ここまでの数か月間、話し合い進めて(そして、ここ数年いくつもPRJと共にして)きたので、すんなりといくだろうと思っていたところ、予想に反して、私の作成した最終パート部分を、徳見が釈然としない顔でじっと見つめ、弊社の価値観(A Sense of Values)な建設的意味での「厳しい」指摘をしてくる(いつも通りと言えばいつも通りに)。

「どこがいけないのだろうか・・・」
十分に理解しきれないままだったけれど、徳見が違和感あるのであれば、改善の余地があると思いつつ、そして、ここまで十分な情報収集をしてきて、必要な要素は揃っている感覚はあったので、後はどの情報を削り、ページ間のつなぎを編集するだけだろう。なので、今夜何とかなるだろうと、軽い気持ちで持ち帰ることにした。

さて夜になり、再考するもまとまらない。
本番は明日なので、焦る。
焦れば焦るほど、まとまらない。

まあ、こういう時は、寝るに限る。
あと一歩のところまで来ているはずなので、朝起きればアタマが整理されて、まとまるだろう。
明日朝、おそらく30分程度でいけるだろう、いつもの感じで行くと、と思っていた。

しかし、翌朝、まだ、まとまらない。
まとまらないまま、開催会場での集合時間を迎え、会場設営の作業に取り掛かる。
まとまらない。
台車を押しながら、アタマの中は、ずっと最後のパートことを考えている。
そのような状況なので、追い込まれて、ピリピリしていた。
でも、わかっているのは、ピリピリしたところで、まとまるわけではないし、緊張すると思考は停止するだけ。

 

るろうに剣心京都大火編/伝説の最期編
この3部作に関しては、書きたいことはたくさんあるが、ここでは書かず、下記記事を紹介するに留める。
ビジネスパーソンこそ映画に学べ!国際人になりたかったら「日本人」を極めろ
イノベーターへの道「実写版・るろうに剣心」に見る「大友ワールド」のメッセージ

この映画の何を思い出していたかというと、
「この目のとまる人々くらいなら何とから守れる」 、不殺の誓い、逆刃刀・・・、その剣心に対しての下記の言葉が大きく響いてきた。

人をいかす前に、自分をいかせ

当然ながら、この言葉の意味することは、我を通すことでも、観念に固執することでも、場を枠にアテハメていくことでも、支配的コントロールすることでもないだろう。
人と人が集まりダイナミズム、相互に刺激しあうインタラクティブ・コミュニケーション、コラボレーション、人の統合思考能力の解放、共創を重視した場づくりをしようということにブレや迷いはない。
上記言葉が、決して「人をいかすのではなく、自分をいかせ」と二者択一論的に言っているのではないことを誤解してはならない。「他人をいかそう、いかそう」とするがあまり、陥りがちな罠。その戒めとしての言葉であるから重い。

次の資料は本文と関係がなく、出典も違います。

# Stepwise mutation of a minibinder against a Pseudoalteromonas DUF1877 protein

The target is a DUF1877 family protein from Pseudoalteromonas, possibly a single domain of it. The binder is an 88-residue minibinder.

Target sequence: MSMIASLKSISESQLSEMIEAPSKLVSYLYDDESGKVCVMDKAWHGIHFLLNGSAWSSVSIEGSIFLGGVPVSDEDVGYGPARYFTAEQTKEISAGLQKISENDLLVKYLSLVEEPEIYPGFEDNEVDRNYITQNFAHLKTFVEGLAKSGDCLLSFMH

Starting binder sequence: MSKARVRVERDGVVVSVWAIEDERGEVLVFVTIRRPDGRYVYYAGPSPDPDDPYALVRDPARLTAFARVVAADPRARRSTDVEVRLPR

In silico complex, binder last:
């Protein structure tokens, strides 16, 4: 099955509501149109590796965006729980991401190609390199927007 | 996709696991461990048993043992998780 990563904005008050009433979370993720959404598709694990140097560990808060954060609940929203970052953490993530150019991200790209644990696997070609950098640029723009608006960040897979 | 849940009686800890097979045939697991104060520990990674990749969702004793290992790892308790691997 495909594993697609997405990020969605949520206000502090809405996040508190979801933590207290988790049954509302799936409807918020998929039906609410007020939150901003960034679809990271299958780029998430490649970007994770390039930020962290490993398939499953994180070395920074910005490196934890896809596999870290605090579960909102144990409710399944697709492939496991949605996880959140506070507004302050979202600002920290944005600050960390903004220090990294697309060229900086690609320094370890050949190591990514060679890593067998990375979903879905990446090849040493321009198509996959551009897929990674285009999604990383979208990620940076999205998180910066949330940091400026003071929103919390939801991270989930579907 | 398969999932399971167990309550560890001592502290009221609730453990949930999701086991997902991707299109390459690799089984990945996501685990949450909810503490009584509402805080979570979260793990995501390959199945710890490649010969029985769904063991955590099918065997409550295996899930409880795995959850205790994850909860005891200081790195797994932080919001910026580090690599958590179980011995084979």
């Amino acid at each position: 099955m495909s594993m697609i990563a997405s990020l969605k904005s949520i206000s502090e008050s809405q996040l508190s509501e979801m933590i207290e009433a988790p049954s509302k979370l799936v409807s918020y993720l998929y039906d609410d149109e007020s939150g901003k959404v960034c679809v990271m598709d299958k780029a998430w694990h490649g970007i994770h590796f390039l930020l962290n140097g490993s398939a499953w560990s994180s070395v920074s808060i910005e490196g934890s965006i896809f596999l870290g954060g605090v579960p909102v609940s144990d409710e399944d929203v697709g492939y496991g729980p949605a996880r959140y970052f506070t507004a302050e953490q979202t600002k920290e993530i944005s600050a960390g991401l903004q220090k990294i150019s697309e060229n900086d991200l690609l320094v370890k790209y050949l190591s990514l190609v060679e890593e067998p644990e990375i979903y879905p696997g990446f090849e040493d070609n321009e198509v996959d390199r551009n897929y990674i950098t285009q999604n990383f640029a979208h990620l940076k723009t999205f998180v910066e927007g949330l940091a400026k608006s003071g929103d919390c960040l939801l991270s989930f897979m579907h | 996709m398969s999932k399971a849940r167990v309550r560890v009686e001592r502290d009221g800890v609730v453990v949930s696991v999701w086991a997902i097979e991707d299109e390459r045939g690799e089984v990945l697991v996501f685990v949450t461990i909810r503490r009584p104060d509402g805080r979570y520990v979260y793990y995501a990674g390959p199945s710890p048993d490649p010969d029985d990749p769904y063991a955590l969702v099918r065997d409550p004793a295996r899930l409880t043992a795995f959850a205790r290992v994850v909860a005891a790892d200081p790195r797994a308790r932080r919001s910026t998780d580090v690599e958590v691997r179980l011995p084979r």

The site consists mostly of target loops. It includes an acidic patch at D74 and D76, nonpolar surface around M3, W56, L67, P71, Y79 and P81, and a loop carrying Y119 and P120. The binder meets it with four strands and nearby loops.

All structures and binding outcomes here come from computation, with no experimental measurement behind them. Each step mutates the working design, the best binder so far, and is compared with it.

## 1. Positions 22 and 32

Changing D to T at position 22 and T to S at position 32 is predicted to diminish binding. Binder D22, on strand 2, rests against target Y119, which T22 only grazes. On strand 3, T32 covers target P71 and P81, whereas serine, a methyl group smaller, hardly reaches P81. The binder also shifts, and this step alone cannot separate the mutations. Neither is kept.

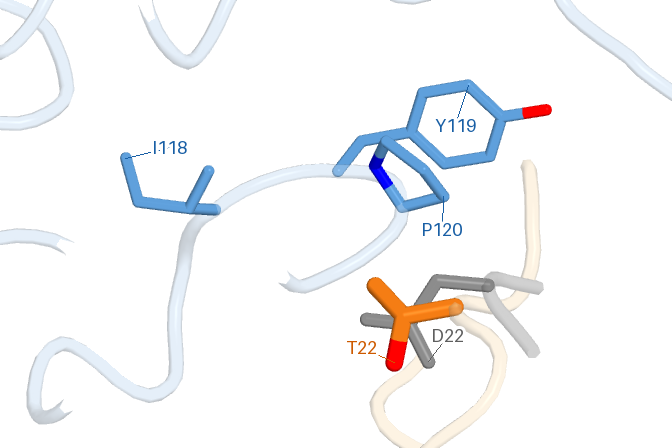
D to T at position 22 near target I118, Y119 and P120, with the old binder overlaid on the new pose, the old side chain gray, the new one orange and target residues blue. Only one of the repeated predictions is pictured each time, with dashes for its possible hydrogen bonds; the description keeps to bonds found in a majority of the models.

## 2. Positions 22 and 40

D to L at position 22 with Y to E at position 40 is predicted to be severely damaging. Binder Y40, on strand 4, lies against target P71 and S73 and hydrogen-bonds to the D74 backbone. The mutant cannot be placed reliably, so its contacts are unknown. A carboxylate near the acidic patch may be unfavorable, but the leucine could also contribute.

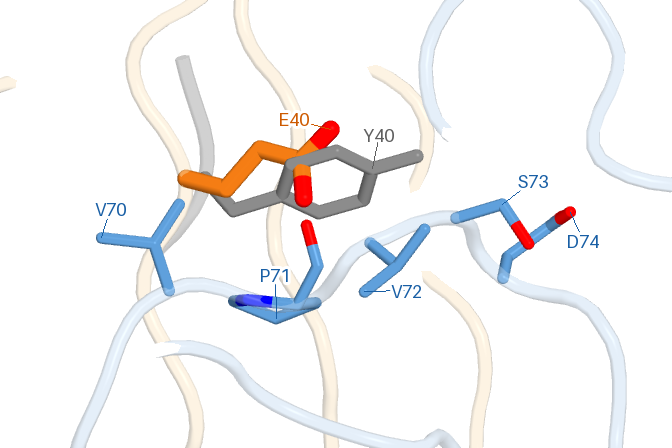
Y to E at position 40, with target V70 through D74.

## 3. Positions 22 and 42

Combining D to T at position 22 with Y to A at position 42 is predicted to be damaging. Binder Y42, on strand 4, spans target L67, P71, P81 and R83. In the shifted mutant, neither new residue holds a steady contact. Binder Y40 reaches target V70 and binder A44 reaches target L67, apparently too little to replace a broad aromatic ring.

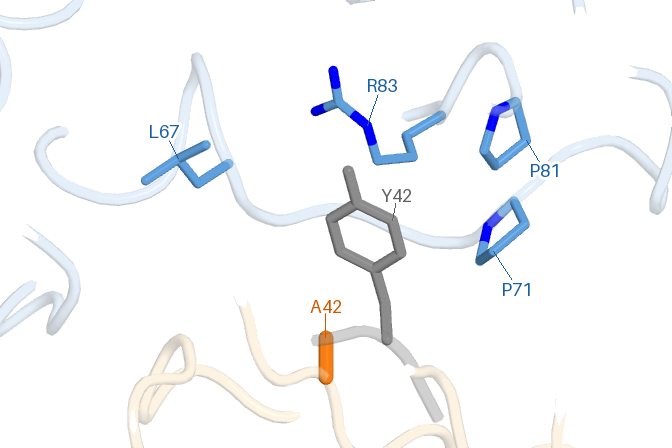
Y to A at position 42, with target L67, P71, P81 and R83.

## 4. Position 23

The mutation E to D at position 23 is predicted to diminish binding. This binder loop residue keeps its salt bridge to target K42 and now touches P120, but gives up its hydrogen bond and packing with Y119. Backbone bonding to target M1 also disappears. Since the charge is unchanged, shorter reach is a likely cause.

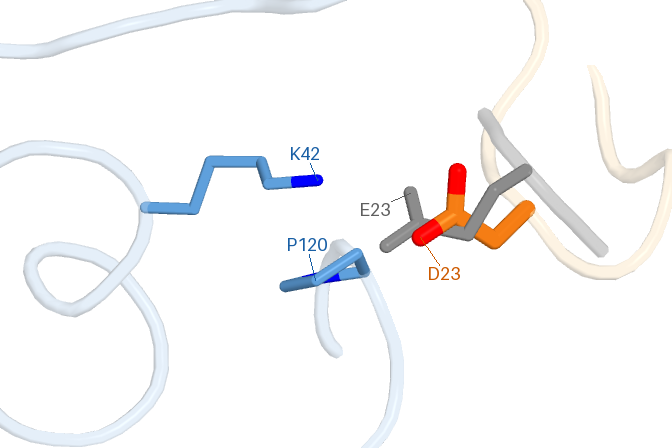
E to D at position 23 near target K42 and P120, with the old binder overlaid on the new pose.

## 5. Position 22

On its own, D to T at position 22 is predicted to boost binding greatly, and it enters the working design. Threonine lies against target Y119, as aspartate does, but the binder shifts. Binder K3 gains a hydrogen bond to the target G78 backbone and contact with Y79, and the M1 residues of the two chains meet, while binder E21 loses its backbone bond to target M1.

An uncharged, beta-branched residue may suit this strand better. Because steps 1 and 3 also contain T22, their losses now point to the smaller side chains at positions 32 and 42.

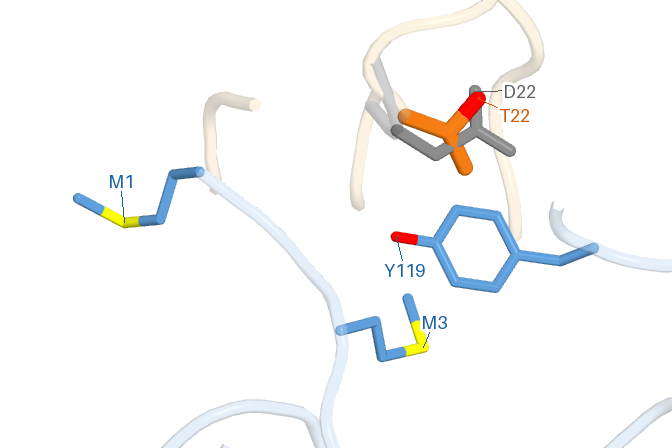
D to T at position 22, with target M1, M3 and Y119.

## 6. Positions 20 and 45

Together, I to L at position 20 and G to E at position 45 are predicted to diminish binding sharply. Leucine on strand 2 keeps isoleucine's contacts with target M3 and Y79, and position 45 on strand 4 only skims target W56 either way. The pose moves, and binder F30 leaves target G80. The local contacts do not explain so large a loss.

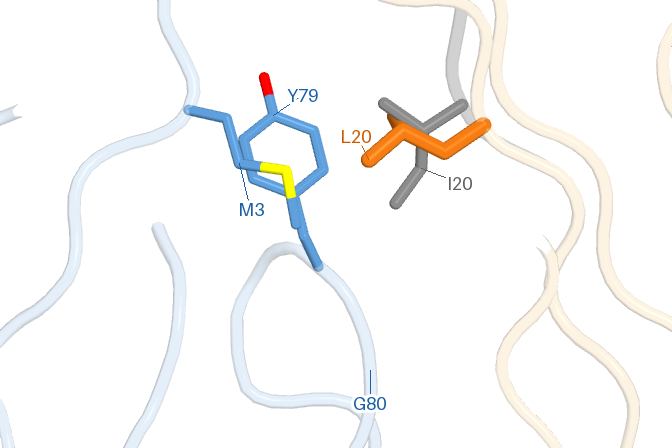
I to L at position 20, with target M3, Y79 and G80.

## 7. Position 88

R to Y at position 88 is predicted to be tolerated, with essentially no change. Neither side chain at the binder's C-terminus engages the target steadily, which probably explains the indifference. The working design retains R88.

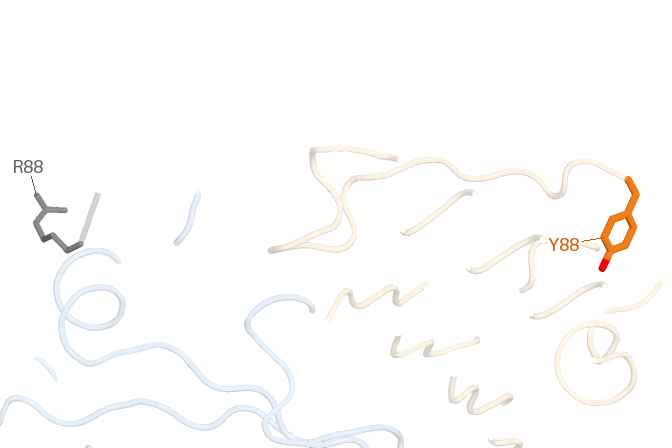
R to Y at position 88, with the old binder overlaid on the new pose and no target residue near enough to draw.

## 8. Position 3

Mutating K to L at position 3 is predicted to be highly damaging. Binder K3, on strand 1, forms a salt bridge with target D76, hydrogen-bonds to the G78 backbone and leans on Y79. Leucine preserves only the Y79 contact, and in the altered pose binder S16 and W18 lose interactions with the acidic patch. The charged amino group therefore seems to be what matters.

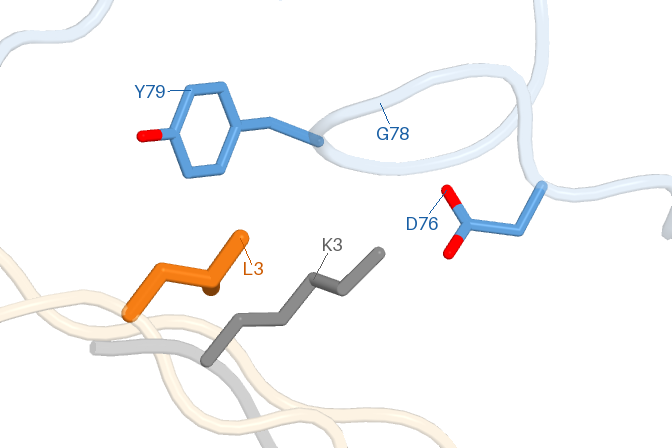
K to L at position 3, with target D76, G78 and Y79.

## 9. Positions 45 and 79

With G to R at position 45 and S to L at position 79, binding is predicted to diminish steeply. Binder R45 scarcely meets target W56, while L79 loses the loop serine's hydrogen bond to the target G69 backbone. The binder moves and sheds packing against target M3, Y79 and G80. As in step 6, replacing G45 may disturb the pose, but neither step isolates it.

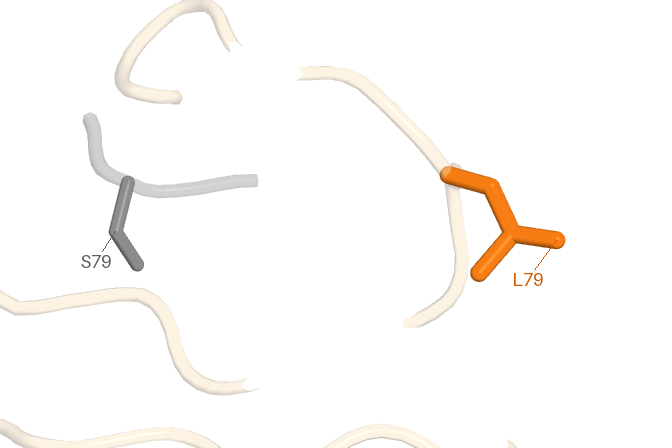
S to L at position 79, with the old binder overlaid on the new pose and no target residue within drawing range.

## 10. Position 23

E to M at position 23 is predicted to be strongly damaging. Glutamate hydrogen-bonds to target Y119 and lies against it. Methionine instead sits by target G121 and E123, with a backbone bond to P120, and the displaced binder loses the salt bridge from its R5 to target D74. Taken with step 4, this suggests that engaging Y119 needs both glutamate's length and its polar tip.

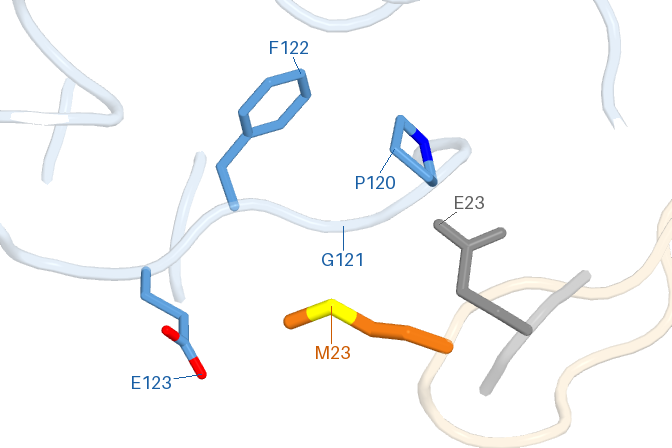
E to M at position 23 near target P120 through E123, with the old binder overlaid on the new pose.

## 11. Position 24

ここで、あらためて注意したいことは、「ファシリテーターは中立に」ということで、場に影響を与えてはならないとなっていないか。空気のように存在感を消して、中庸どころか凡庸にいこうとしていないか。ということ。
(もちろん、淡々とツールを提示して無味乾燥にただスムーズな議事進行をすることは、そもそも考えてはいないが。)

つまり、自身に問うたのは、「何も考えない、何もしない」と「心を無にする」を混同していないかということ。
統合する力・総合する力、そして発想する力【後編】にも書いたような内容だが、ワークショップの場、私たちが今から創ろうとしている場は、ファシリテーターも含めての「全体」として生まれるコト。
参加者とファシリテーターといっている時点で、主客分離で、やはり主客非分離に捉える。これは、下記の発表で紹介した「生成的参加者(Generative Participants)」のパターンを改めて思い出す。
デザイン・シンキングのための共創の「場」づくり パターンランゲージによる実践検証
ファシリテーターも「全体」としてあるのだから、ファシリテーター自身も活きていなければ、「全体」としても活きることはない。

柳生新陰流「無形の位」、その境地にいくことはできなくても、場の全体を感じつつ、その場の全体観の中で、役割を全うしよう。無心に全身全霊おこない、その場の全体をあるがままに素直に受け入れよう。腹が括れた。そして、本番が始まった。
開催レポートはこちら

「共創」、「コラボレーション」、「参加型デザイン」、「シェアリング」、「ファシリテーション」、
それが進む時代だからこそ、そして、それを重視すれば重視するほど、上記映画のメッセージは、大きく深く受け止めていきたい。